BRUSSELS — In the on-again, off-again dispute that led Russia to cut off gas supplies to Ukraine, what’s clear now is that the natural gas Europe needs more desperately every day is not yet on again.
(For more on the European gas crisis, see "The gas crisis: winners and losers" by David L. Stern in Kiev and "A Gazprom seat at the UN?" by Miriam Elder in Moscow.)
The impasse between Russia’s Gazprom and Ukraine’s Naftogaz may finally be the impetus for the European Union to stop simply acknowledging that it needs more energy independence and take action.
With no sufficiently robust alternatives to the Russia-Ukraine route, the EU’s executive arm, the European Commission, has been able to do little more than stand by helplessly — mediating belatedly and reluctantly — as consumers increasingly suffer from both sides’ intransigence.
This is gas European Union countries have paid for and rely on. The route provides about a fifth of the bloc’s overall gas supplies and some countries, like hardest-hit Bulgaria, get all of their gas this way, meaning that for a week they have gone without.
Even once EU officials and the Czech presidency had secured and re-secured a signed agreement from both Moscow and Kiev that gas flows would be restarted Tuesday, Europe still hadn’t received a drop.
Repeating longstanding demands that deliveries resume immediately, Commission President Jose Manuel Barroso called it “completely unacceptable” that Europe had been “taken hostage” by what the commission had initially insisted on calling a “bilateral commercial dispute.”

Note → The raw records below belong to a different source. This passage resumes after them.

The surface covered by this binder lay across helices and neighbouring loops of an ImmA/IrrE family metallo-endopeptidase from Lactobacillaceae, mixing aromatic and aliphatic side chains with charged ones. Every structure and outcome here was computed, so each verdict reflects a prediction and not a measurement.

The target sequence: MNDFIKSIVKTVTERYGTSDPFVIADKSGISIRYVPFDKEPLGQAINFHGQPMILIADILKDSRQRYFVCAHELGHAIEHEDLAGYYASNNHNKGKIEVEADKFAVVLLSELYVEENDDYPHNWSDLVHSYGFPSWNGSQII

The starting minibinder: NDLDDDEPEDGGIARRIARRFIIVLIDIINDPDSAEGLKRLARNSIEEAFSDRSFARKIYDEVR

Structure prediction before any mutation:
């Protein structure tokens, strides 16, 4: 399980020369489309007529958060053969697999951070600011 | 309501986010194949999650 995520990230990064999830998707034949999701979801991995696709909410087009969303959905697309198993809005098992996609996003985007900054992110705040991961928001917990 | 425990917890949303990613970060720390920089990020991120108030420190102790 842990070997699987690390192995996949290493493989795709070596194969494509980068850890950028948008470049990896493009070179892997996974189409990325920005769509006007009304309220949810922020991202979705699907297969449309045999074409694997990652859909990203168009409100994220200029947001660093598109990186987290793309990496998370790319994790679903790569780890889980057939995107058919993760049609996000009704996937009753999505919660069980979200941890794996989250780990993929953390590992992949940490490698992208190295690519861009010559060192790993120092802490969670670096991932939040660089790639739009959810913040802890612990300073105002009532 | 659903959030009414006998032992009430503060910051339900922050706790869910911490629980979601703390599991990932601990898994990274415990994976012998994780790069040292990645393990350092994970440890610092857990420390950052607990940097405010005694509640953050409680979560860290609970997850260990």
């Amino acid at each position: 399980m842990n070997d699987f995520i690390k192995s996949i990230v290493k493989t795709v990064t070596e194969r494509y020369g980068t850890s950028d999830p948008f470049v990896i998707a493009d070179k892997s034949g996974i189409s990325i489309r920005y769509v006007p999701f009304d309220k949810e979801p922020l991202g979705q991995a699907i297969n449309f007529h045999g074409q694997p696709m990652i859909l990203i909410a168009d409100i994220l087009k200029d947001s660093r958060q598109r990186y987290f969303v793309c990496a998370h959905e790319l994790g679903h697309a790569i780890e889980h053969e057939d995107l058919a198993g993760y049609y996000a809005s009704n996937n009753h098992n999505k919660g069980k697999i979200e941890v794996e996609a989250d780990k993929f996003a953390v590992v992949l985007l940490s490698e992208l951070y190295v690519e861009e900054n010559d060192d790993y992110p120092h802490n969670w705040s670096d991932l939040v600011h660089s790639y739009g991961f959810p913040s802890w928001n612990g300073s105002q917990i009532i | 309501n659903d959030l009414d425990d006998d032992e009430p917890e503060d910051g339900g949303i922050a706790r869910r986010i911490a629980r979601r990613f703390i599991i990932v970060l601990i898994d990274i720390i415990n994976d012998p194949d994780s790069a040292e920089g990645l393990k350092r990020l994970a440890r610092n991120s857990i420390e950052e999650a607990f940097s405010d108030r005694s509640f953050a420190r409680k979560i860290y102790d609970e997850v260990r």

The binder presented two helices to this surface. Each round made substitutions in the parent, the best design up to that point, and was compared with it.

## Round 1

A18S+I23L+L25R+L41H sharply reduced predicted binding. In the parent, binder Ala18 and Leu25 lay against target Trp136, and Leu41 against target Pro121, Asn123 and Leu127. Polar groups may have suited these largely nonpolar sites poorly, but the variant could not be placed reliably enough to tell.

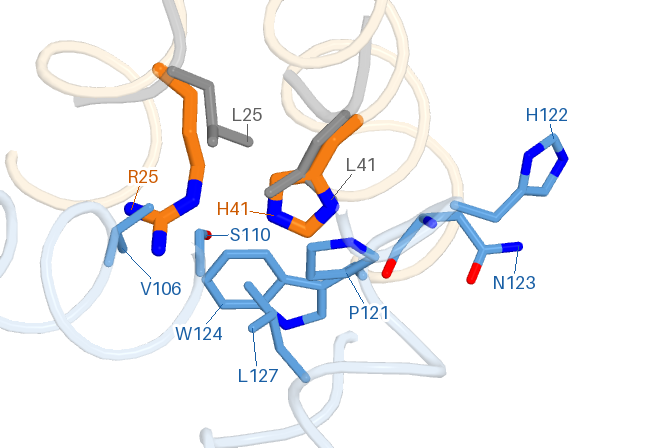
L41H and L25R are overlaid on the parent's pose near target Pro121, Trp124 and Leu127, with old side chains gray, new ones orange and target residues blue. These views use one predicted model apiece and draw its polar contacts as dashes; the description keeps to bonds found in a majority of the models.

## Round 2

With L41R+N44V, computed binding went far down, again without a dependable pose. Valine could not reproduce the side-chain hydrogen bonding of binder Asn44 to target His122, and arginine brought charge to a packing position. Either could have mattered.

But if Europe felt like it was taken hostage, it should not have felt it was taken by surprise. This was almost an exact replay of January 2006, when Russia stopped the flow of gas through Ukraine for three days. EU leaders at that time rushed to declare the necessity of lessening Europe’s dependence on any single provider (code for “Russia”) or transit country. A plan released by the commission two months later, in March 2006, highlighted ways to create “sustainable, competitive and secure” energy supplies.

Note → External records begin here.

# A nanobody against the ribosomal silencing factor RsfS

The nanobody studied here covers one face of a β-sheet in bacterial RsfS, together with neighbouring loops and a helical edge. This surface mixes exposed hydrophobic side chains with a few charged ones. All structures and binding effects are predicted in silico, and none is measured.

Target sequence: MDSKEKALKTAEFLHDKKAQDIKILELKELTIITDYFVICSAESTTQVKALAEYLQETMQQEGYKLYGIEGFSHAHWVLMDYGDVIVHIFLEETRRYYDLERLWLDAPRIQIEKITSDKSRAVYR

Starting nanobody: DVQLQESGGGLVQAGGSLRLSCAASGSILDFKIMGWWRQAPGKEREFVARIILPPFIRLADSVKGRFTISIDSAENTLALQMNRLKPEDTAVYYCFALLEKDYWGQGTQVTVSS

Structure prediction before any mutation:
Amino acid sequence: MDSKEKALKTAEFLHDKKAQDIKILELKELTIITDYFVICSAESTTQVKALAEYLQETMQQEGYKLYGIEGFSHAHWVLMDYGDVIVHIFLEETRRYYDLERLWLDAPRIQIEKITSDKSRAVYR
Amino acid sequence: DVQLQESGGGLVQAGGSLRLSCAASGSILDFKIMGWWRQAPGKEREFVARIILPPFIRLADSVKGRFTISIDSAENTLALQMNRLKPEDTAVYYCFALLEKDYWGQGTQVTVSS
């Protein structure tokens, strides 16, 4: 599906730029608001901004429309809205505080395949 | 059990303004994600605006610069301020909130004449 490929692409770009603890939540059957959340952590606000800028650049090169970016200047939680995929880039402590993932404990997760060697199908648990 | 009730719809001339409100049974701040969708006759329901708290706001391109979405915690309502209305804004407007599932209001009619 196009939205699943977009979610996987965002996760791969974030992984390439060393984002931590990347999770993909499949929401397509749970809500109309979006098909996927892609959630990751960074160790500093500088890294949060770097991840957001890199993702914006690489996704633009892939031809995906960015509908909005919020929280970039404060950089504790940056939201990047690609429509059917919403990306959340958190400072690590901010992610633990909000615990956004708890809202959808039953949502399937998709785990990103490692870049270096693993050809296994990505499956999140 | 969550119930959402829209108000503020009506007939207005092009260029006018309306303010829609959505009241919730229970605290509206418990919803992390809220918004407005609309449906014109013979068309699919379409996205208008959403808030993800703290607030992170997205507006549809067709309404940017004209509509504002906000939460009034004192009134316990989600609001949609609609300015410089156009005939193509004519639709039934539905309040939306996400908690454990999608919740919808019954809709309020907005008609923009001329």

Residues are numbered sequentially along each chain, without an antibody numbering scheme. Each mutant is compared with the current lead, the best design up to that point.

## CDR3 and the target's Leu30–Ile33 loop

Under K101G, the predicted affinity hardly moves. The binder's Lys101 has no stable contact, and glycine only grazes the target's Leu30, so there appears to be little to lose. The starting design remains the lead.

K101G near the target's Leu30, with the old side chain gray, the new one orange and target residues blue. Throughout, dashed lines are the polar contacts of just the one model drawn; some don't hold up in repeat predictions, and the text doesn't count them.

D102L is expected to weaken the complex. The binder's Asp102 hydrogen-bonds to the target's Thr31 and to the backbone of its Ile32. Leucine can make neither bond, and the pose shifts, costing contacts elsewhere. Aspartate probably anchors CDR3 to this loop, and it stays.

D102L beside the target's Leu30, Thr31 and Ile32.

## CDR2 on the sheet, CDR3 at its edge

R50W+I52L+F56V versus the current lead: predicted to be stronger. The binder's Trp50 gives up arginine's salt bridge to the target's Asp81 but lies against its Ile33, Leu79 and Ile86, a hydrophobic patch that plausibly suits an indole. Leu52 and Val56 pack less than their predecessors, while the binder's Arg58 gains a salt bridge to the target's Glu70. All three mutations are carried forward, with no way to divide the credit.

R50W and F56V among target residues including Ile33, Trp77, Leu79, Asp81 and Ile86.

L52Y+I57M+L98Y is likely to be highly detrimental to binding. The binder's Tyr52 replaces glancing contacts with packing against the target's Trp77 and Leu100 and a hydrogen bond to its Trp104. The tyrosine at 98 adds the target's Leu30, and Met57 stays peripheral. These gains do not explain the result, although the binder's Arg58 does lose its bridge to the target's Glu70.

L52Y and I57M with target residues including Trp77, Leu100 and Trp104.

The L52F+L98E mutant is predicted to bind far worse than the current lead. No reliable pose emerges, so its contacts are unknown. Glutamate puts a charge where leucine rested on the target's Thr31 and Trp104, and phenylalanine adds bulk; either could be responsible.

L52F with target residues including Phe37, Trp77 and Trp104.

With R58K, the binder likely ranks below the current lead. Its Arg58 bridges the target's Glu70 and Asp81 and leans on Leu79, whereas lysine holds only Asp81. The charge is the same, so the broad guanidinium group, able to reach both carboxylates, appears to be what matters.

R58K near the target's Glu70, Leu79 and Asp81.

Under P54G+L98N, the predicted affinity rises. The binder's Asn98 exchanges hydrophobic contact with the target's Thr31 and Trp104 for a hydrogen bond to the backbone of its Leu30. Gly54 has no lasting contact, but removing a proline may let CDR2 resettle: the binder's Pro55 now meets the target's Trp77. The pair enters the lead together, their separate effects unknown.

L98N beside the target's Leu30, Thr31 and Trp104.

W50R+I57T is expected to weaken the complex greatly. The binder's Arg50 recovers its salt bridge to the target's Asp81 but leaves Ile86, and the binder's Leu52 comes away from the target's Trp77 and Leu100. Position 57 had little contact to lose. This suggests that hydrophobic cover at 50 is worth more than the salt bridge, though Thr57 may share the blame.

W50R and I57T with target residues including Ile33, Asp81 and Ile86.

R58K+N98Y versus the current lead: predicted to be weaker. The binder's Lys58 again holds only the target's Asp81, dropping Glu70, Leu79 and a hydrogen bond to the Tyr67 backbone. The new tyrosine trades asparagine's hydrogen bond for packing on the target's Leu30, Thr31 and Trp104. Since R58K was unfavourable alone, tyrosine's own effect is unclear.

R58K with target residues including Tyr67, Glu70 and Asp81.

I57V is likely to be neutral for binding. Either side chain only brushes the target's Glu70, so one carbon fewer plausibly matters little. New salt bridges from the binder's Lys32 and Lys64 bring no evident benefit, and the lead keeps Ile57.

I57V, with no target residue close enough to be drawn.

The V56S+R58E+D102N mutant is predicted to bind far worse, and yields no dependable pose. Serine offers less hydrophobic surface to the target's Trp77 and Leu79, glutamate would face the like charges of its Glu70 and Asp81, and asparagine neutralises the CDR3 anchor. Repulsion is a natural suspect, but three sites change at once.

Chief among the recommendations were increased diversification of both supply and transit routes, which were then, as now, dominated by Russia and Ukraine, respectively. The proposal also recommended building up national stockpiles and improving coordination as well as pipeline connectivity between member states.
“We depend on external sources for 50 percent of our energy needs,” lamented Barroso at the time. “We have to do something about this and we have to do it now.”

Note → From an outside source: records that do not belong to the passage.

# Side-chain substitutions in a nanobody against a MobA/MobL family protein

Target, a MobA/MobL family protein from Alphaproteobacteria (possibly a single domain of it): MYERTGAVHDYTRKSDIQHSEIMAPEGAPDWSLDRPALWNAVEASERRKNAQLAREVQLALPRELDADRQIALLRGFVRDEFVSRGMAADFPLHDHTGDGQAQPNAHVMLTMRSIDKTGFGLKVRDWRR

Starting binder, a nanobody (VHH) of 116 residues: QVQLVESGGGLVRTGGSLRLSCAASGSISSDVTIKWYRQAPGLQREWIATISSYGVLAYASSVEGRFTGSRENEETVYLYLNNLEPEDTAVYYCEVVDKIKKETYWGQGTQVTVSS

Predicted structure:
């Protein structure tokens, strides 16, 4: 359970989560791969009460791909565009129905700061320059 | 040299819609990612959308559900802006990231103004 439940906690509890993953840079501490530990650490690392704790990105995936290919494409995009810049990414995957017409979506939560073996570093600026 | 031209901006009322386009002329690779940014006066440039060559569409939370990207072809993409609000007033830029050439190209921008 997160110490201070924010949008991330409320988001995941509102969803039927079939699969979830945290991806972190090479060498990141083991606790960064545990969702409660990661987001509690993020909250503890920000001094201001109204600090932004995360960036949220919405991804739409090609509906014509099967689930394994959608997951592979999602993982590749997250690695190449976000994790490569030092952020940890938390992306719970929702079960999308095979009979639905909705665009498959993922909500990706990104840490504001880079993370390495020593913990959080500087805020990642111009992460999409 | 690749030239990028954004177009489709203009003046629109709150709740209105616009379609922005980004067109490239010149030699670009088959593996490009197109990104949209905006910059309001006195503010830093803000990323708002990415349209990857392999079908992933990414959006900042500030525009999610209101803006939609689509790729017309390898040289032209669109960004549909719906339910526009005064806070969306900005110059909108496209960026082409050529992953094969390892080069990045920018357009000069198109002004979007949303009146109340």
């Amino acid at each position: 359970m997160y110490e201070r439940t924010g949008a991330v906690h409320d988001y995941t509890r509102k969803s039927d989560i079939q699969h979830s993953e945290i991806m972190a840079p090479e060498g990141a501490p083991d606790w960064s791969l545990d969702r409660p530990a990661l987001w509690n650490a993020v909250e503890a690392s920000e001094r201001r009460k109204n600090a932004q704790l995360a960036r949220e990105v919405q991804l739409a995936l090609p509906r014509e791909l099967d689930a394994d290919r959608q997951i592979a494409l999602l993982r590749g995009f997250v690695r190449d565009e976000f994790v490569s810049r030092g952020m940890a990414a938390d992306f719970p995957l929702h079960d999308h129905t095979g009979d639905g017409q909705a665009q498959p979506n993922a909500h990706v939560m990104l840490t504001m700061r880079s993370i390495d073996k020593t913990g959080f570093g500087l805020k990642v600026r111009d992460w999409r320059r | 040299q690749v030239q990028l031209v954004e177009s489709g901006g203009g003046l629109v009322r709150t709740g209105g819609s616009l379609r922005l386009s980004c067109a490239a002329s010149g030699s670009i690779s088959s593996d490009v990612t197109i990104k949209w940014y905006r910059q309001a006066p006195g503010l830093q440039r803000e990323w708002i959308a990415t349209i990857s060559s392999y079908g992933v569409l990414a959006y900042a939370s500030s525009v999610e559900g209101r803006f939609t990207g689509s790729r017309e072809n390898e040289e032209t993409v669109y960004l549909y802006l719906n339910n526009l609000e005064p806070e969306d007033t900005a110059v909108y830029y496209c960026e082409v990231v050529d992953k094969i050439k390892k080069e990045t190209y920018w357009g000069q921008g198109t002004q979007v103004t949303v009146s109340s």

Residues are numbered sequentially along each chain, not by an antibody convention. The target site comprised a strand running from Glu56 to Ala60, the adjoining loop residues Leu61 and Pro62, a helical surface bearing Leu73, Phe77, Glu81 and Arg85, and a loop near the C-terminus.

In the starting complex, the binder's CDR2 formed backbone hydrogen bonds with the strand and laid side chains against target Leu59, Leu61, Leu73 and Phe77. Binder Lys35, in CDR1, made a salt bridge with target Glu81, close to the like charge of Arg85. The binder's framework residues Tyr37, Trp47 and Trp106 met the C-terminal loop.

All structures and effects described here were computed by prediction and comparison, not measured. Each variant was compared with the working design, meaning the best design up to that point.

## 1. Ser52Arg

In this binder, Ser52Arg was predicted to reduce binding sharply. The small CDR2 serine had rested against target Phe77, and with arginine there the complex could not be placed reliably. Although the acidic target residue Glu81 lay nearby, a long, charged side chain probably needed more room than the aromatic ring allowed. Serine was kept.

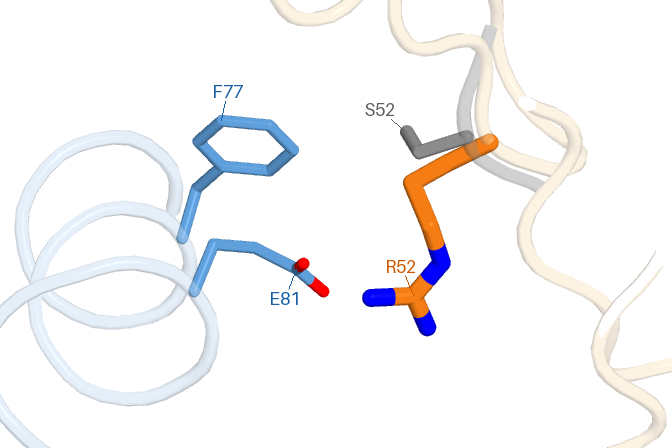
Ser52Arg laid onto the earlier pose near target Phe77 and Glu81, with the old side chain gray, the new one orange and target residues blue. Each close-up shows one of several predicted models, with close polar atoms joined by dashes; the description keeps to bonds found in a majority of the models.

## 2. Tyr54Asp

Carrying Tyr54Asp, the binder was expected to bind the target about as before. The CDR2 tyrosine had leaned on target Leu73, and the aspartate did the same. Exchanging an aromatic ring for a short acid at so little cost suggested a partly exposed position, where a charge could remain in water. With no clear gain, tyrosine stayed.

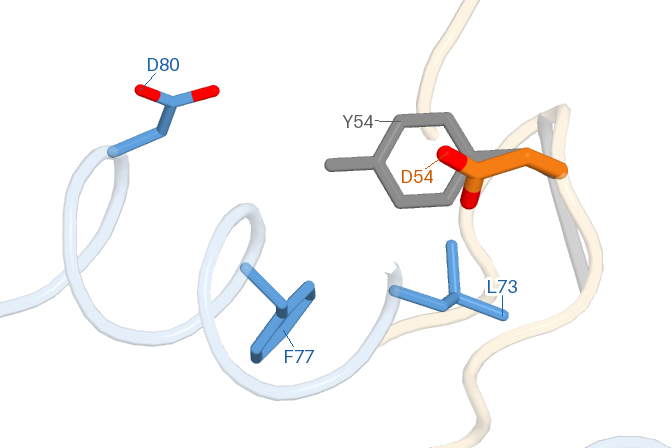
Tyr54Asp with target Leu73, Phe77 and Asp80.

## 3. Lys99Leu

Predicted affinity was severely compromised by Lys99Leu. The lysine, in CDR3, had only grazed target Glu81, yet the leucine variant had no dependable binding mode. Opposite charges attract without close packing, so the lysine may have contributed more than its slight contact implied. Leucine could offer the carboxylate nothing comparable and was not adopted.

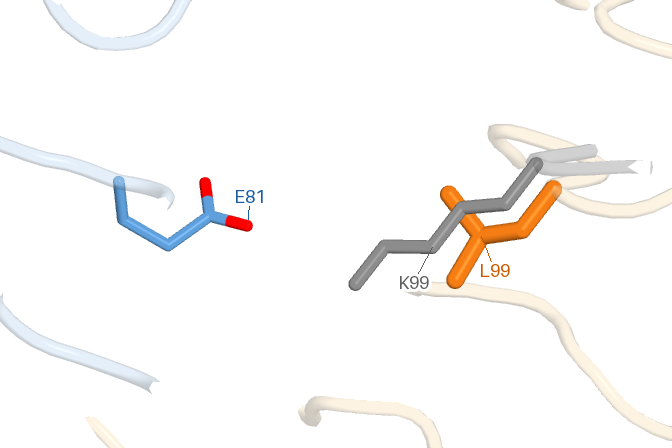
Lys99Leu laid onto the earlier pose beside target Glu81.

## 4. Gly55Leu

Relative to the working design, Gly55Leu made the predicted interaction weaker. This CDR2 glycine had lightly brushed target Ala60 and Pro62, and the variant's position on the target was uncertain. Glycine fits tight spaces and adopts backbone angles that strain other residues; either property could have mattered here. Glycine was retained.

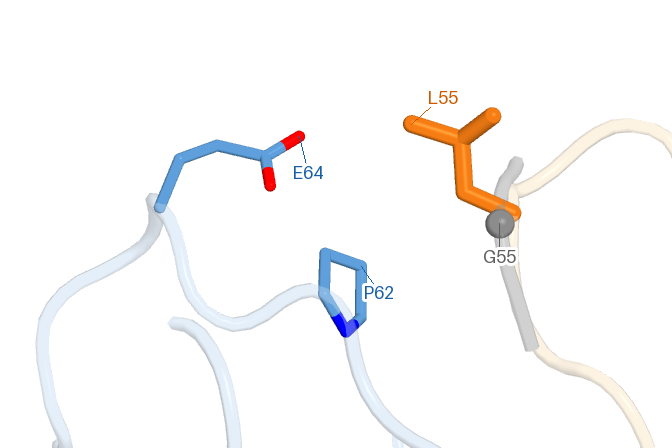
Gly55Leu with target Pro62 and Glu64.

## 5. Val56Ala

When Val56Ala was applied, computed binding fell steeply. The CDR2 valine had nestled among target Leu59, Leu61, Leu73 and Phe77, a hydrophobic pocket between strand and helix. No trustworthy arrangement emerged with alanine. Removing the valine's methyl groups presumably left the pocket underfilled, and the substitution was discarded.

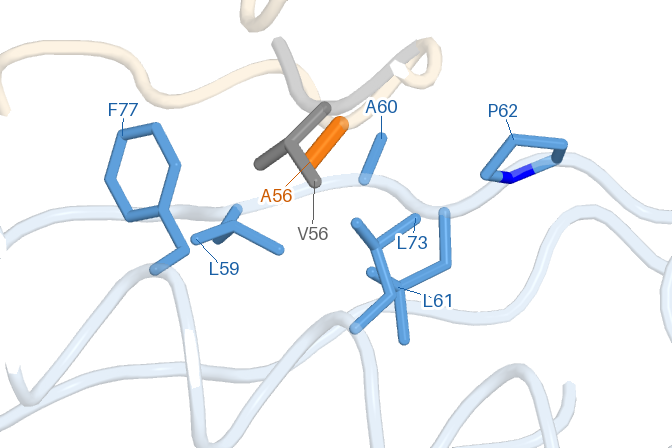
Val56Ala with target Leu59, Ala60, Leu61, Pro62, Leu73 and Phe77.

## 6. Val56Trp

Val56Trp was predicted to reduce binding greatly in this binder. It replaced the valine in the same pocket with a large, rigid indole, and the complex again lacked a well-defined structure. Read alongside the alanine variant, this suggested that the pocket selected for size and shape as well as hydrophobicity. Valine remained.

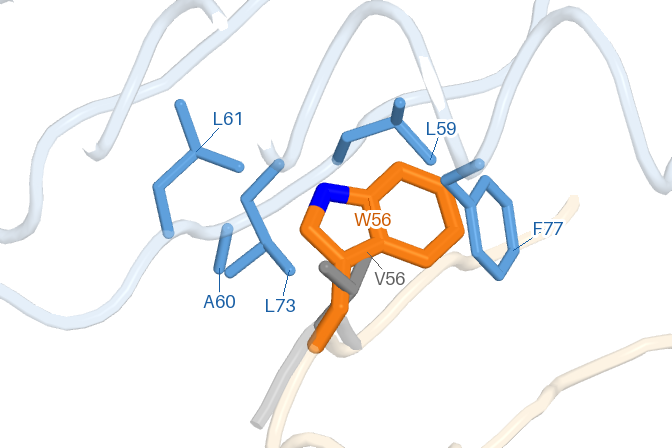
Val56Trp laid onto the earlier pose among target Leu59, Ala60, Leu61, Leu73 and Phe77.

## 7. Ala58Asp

More than two-and-a-half years later, in November 2008, the commission released — and the EU approved — another version of an energy plan, again highlighting the basically unchanged need for diversification and improvement of the interconnection of EU electricity and gas networks.
But this should not give the impression that today’s heat-free helplessness is due entirely to a lack of planning. On the contrary, there are several new alternative-pipeline projects that have been drawn up, but the three major ones — Nord Stream, South Stream and Nabucco — have all run into funding problems. And there’s another now-glaring problem: Gazprom is a major partner in both the Nord Stream and South Stream routes, which envision carrying Russian gas directly to European countries without the involvement of Ukraine. Ukraine, meanwhile, has come up with White Stream, which would likewise provide gas to the EU without using Russia as a source.
But the current crisis may have finally turned the EU against both Moscow and Kiev as energy partners. “How could we ever trust either of them again?” said one commission official who spoke on background.
The official said Nabucco, by comparison, will be looking more and more attractive, with a range of potential suppliers and routing through Turkey. The Czech presidency had already announced that bringing Nabucco closer to reality would be a priority of its term.
That ambition is likely to meet with new and renewed support from other EU institutions.
At a public hearing on the crisis, Bulgarian member of Parliament Vladko Panayotov spoke of dire conditions in his country. “You’ve got children dying — women having problems giving birth,” Panayatov told the panel. “The situation is reminiscent of the siege of Stalingrad!”
“Russians play this game with the weakest possible cards,” said Polish MEP Konrad Szymanski, “and they win!” He warned that if the situation is not rectified immediately, “we will come back next winter and the next next winter with the same problem, the same headache and with the same weakness as today.”